## Action item
Transcribe each record precisely; images stay out.

━━━ Material for this exercise

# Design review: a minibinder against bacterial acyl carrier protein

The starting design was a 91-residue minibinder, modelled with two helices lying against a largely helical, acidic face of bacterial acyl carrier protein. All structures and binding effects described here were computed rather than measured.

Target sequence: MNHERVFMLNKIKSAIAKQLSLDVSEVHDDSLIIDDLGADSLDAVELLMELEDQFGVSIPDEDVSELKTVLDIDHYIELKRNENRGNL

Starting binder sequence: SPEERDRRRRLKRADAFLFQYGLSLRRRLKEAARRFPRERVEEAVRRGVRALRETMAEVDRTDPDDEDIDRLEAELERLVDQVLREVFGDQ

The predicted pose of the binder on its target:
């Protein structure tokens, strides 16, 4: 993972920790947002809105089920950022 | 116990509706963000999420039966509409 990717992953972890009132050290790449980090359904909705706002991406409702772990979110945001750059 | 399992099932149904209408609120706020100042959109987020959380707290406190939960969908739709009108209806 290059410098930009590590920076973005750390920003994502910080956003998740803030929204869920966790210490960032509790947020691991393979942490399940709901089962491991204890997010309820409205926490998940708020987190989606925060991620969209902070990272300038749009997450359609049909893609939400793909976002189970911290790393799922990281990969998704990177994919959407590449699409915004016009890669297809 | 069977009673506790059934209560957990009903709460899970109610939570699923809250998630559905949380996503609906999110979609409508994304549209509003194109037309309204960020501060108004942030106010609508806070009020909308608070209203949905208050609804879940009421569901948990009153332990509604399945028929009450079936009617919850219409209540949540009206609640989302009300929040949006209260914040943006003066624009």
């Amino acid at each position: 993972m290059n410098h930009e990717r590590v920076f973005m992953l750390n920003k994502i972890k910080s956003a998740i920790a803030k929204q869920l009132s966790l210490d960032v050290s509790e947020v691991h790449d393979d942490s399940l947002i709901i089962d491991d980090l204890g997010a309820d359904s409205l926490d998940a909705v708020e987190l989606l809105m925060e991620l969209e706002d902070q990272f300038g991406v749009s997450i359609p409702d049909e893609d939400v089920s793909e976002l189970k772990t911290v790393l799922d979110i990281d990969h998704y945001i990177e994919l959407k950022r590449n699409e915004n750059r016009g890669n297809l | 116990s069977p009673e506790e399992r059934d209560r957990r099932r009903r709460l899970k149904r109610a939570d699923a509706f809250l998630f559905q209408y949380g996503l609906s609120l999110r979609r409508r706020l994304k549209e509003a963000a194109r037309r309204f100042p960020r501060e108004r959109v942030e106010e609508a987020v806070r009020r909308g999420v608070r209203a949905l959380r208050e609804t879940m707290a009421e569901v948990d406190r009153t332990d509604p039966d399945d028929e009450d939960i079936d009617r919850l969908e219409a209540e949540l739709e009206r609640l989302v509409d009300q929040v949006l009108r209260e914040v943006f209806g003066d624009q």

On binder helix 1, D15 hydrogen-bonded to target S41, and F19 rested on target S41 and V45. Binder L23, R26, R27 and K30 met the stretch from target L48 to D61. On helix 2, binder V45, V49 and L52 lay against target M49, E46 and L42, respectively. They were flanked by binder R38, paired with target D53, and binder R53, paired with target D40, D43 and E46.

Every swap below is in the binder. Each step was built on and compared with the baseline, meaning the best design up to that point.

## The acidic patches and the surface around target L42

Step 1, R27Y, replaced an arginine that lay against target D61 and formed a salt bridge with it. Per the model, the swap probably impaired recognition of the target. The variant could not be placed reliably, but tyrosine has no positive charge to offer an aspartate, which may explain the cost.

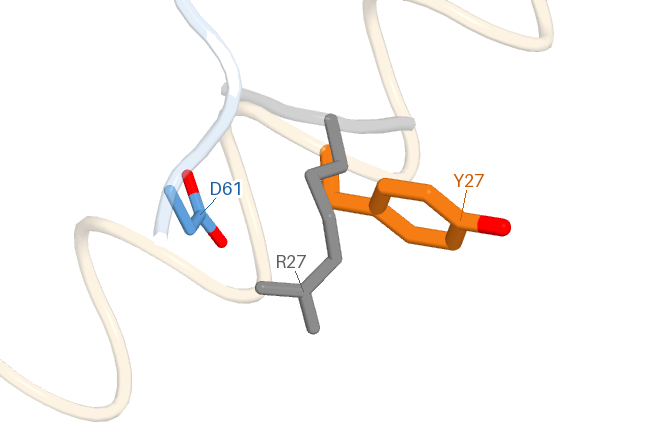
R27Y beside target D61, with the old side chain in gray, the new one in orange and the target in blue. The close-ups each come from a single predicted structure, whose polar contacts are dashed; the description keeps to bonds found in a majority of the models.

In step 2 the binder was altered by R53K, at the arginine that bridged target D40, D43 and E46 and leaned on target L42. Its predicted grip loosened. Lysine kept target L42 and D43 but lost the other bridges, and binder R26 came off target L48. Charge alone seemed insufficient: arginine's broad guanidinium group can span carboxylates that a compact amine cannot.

━━━━━━

## Output for this exercise
# Design review: a minibinder against bacterial acyl carrier protein

The starting design was a 91-residue minibinder, modelled with two helices lying against a largely helical, acidic face of bacterial acyl carrier protein. All structures and binding effects described here were computed rather than measured.

Target sequence: MNHERVFMLNKIKSAIAKQLSLDVSEVHDDSLIIDDLGADSLDAVELLMELEDQFGVSIPDEDVSELKTVLDIDHYIELKRNENRGNL

Starting binder sequence: SPEERDRRRRLKRADAFLFQYGLSLRRRLKEAARRFPRERVEEAVRRGVRALRETMAEVDRTDPDDEDIDRLEAELERLVDQVLREVFGDQ

The predicted pose of the binder on its target:
């Protein structure tokens, strides 16, 4: 993972920790947002809105089920950022 | 116990509706963000999420039966509409 990717992953972890009132050290790449980090359904909705706002991406409702772990979110945001750059 | 399992099932149904209408609120706020100042959109987020959380707290406190939960969908739709009108209806 290059410098930009590590920076973005750390920003994502910080956003998740803030929204869920966790210490960032509790947020691991393979942490399940709901089962491991204890997010309820409205926490998940708020987190989606925060991620969209902070990272300038749009997450359609049909893609939400793909976002189970911290790393799922990281990969998704990177994919959407590449699409915004016009890669297809 | 069977009673506790059934209560957990009903709460899970109610939570699923809250998630559905949380996503609906999110979609409508994304549209509003194109037309309204960020501060108004942030106010609508806070009020909308608070209203949905208050609804879940009421569901948990009153332990509604399945028929009450079936009617919850219409209540949540009206609640989302009300929040949006209260914040943006003066624009």
């Amino acid at each position: 993972m290059n410098h930009e990717r590590v920076f973005m992953l750390n920003k994502i972890k910080s956003a998740i920790a803030k929204q869920l009132s966790l210490d960032v050290s509790e947020v691991h790449d393979d942490s399940l947002i709901i089962d491991d980090l204890g997010a309820d359904s409205l926490d998940a909705v708020e987190l989606l809105m925060e991620l969209e706002d902070q990272f300038g991406v749009s997450i359609p409702d049909e893609d939400v089920s793909e976002l189970k772990t911290v790393l799922d979110i990281d990969h998704y945001i990177e994919l959407k950022r590449n699409e915004n750059r016009g890669n297809l | 116990s069977p009673e506790e399992r059934d209560r957990r099932r009903r709460l899970k149904r109610a939570d699923a509706f809250l998630f559905q209408y949380g996503l609906s609120l999110r979609r409508r706020l994304k549209e509003a963000a194109r037309r309204f100042p960020r501060e108004r959109v942030e106010e609508a987020v806070r009020r909308g999420v608070r209203a949905l959380r208050e609804t879940m707290a009421e569901v948990d406190r009153t332990d509604p039966d399945d028929e009450d939960i079936d009617r919850l969908e219409a209540e949540l739709e009206r609640l989302v509409d009300q929040v949006l009108r209260e914040v943006f209806g003066d624009q």

On binder helix 1, D15 hydrogen-bonded to target S41, and F19 rested on target S41 and V45. Binder L23, R26, R27 and K30 met the stretch from target L48 to D61. On helix 2, binder V45, V49 and L52 lay against target M49, E46 and L42, respectively. They were flanked by binder R38, paired with target D53, and binder R53, paired with target D40, D43 and E46.

Every swap below is in the binder. Each step was built on and compared with the baseline, meaning the best design up to that point.

## The acidic patches and the surface around target L42

Step 1, R27Y, replaced an arginine that lay against target D61 and formed a salt bridge with it. Per the model, the swap probably impaired recognition of the target. The variant could not be placed reliably, but tyrosine has no positive charge to offer an aspartate, which may explain the cost.

R27Y beside target D61, with the old side chain in gray, the new one in orange and the target in blue. The close-ups each come from a single predicted structure, whose polar contacts are dashed; the description keeps to bonds found in a majority of the models.

In step 2 the binder was altered by R53K, at the arginine that bridged target D40, D43 and E46 and leaned on target L42. Its predicted grip loosened. Lysine kept target L42 and D43 but lost the other bridges, and binder R26 came off target L48. Charge alone seemed insufficient: arginine's broad guanidinium group can span carboxylates that a compact amine cannot.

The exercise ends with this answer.